Parlez wrote:Liz wrote:I can see it, Parlez. I think if life has been too good to you, you take if for granted. Then when death finally comes, it is more of a shock. I think it is harder to leave a life of good health and happiness than to leave a life of hardship and sickness. The odd thing about what Schnabel said, though, was that his dad was sick--he had cancer for almost 10 years. But maybe that is why he was so afraid of death--because he had escaped it for 10 years, and thus felt invincible.
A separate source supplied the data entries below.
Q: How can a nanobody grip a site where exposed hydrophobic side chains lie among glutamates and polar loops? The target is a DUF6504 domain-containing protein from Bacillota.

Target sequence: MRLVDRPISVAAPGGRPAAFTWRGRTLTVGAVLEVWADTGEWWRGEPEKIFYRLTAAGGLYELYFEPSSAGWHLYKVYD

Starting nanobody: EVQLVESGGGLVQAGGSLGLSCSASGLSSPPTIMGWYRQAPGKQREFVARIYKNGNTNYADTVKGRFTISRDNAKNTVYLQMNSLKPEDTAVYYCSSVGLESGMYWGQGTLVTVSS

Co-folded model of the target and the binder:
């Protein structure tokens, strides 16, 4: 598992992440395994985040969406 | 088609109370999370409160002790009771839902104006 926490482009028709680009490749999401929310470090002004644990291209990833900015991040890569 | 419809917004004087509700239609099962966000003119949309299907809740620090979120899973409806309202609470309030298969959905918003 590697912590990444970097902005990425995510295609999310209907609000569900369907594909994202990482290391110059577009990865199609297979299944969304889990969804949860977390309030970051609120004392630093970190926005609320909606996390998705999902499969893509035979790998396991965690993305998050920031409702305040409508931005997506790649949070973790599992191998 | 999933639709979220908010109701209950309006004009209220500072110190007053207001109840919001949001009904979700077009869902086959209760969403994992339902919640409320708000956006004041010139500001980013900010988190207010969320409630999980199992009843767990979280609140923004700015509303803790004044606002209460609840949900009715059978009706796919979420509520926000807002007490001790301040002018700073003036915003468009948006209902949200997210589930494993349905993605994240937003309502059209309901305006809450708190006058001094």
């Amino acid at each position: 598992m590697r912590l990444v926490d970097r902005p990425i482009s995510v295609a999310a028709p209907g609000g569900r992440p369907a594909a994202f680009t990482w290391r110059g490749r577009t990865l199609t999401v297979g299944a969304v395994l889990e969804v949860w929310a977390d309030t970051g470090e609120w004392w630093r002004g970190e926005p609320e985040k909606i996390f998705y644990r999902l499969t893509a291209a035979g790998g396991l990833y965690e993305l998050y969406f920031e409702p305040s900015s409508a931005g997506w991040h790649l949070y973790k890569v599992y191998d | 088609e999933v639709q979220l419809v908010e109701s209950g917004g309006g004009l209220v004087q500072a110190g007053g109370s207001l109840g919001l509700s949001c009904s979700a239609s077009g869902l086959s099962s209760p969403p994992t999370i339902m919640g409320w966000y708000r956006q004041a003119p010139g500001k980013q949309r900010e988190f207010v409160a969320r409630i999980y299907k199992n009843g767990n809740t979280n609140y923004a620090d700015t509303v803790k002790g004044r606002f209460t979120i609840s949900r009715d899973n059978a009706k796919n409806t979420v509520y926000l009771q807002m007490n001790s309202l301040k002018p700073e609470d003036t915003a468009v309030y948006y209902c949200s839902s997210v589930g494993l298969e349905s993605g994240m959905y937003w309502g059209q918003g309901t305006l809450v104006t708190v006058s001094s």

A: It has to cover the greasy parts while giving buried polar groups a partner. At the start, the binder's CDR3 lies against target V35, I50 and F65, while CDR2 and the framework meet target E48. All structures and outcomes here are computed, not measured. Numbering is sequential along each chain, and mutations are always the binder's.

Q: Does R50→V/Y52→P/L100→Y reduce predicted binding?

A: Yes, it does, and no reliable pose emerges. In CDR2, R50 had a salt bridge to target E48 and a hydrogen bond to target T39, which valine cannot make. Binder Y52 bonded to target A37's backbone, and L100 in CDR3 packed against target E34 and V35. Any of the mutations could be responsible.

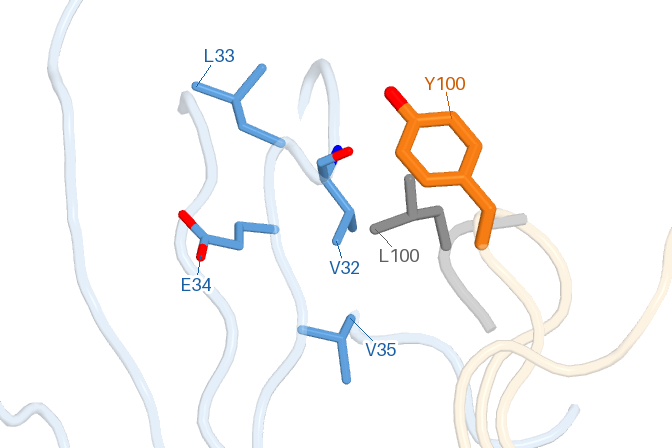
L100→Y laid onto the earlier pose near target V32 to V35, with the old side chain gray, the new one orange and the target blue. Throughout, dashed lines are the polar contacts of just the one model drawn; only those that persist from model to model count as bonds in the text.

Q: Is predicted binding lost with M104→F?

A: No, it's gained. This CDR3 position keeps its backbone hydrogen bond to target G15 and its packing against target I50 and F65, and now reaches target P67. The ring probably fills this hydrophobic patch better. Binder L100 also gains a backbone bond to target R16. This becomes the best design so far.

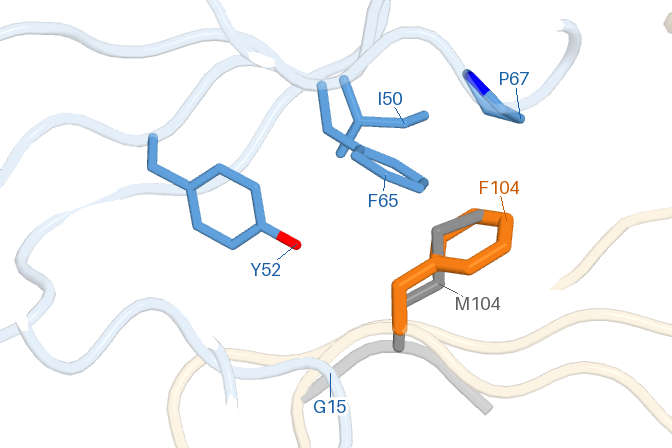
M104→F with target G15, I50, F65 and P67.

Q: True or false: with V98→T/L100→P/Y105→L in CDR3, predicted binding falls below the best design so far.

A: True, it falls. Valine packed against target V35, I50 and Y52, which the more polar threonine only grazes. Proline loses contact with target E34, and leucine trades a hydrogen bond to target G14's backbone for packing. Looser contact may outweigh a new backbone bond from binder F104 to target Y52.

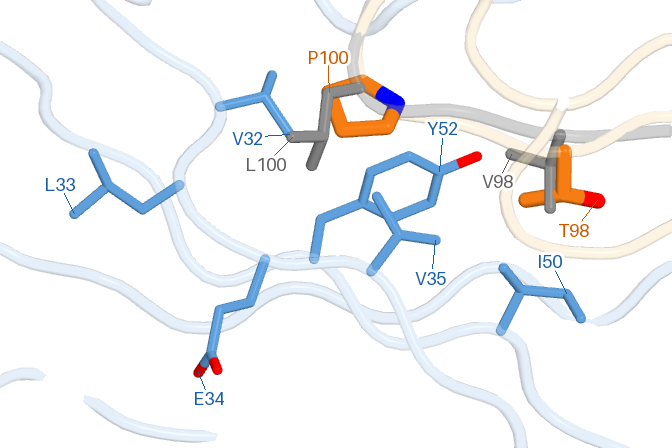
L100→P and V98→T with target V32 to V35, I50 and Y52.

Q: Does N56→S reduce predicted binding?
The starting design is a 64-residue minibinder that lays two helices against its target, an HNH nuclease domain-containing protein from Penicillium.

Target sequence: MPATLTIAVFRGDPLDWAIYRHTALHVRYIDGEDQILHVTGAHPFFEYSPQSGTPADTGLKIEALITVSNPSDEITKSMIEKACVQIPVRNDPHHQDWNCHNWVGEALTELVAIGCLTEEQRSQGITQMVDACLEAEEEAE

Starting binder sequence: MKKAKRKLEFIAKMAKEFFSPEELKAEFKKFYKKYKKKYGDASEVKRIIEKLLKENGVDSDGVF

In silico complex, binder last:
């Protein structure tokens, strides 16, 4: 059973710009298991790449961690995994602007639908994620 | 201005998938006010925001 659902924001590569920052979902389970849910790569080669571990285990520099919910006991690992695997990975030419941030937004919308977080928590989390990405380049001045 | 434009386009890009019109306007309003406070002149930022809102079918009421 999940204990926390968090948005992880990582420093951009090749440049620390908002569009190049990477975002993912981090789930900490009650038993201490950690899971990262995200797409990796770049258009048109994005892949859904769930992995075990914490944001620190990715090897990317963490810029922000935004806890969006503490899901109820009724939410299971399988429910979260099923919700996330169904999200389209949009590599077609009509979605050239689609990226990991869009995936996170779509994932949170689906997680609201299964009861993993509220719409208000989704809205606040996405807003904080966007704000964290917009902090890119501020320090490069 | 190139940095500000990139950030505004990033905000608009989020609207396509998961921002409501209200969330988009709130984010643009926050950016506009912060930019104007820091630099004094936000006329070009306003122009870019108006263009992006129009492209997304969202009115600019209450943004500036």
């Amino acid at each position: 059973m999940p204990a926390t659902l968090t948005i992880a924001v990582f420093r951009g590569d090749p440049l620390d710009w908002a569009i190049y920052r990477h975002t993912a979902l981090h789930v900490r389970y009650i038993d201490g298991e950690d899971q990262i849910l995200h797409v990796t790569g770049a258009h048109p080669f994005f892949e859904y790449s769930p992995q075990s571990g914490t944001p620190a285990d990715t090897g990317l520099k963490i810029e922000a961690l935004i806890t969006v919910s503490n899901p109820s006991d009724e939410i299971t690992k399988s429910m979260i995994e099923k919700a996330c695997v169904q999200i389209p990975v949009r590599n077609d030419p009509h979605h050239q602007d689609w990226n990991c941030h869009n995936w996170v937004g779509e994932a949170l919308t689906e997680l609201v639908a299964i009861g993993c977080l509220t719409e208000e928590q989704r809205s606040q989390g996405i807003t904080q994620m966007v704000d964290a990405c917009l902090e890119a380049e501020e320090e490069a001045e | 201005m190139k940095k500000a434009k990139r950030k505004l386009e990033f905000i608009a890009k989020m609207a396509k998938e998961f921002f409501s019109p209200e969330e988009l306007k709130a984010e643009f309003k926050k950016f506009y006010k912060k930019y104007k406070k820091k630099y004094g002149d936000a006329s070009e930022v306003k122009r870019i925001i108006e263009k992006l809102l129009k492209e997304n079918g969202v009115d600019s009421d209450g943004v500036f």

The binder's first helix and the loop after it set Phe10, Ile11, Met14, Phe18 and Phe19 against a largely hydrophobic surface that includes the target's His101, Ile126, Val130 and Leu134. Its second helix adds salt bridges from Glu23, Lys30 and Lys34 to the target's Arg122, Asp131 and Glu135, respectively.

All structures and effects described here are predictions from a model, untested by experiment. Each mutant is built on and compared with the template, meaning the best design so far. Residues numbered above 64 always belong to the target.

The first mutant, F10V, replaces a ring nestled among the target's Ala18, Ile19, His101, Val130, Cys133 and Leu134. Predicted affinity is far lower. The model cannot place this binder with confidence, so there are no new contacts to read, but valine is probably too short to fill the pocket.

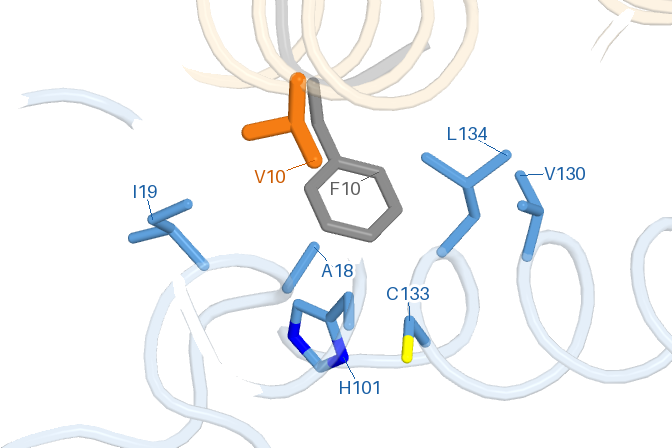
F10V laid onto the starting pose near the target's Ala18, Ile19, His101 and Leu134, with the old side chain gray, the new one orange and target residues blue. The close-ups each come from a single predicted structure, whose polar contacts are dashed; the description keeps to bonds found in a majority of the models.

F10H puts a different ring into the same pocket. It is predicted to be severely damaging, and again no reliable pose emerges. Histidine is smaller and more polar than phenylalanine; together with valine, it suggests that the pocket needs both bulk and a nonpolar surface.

Good points, Liz....very interesting. I would think that a person who had enjoyed good health and a long life would assume death would come as easily as life had come. But I wonder how much of Mr. Schnabel's terror came from tending to his wife and watching her slow, probably painful, departure...? Knowing he also had cancer might have led him to conclude he'd end up going the same way. The picture Julian paints shows his father as a devoted caregiver for his Mom...when that role ended, maybe his own mortality took center stage and overwhelmed him. Plus, I wonder if maybe he wasn't so much fearful about dying as he was frightened by the idea of needing to be similarly taken care of...?
Could be. And I’ve been thinking a lot about this since I last posted. I think that facing death is individual and personal, like Anna pointed out. Each of us deal with it differently, based on a lot of factors….our experience, environment, spiritual beliefs, cultural beliefs, and individual constitution, to name a few.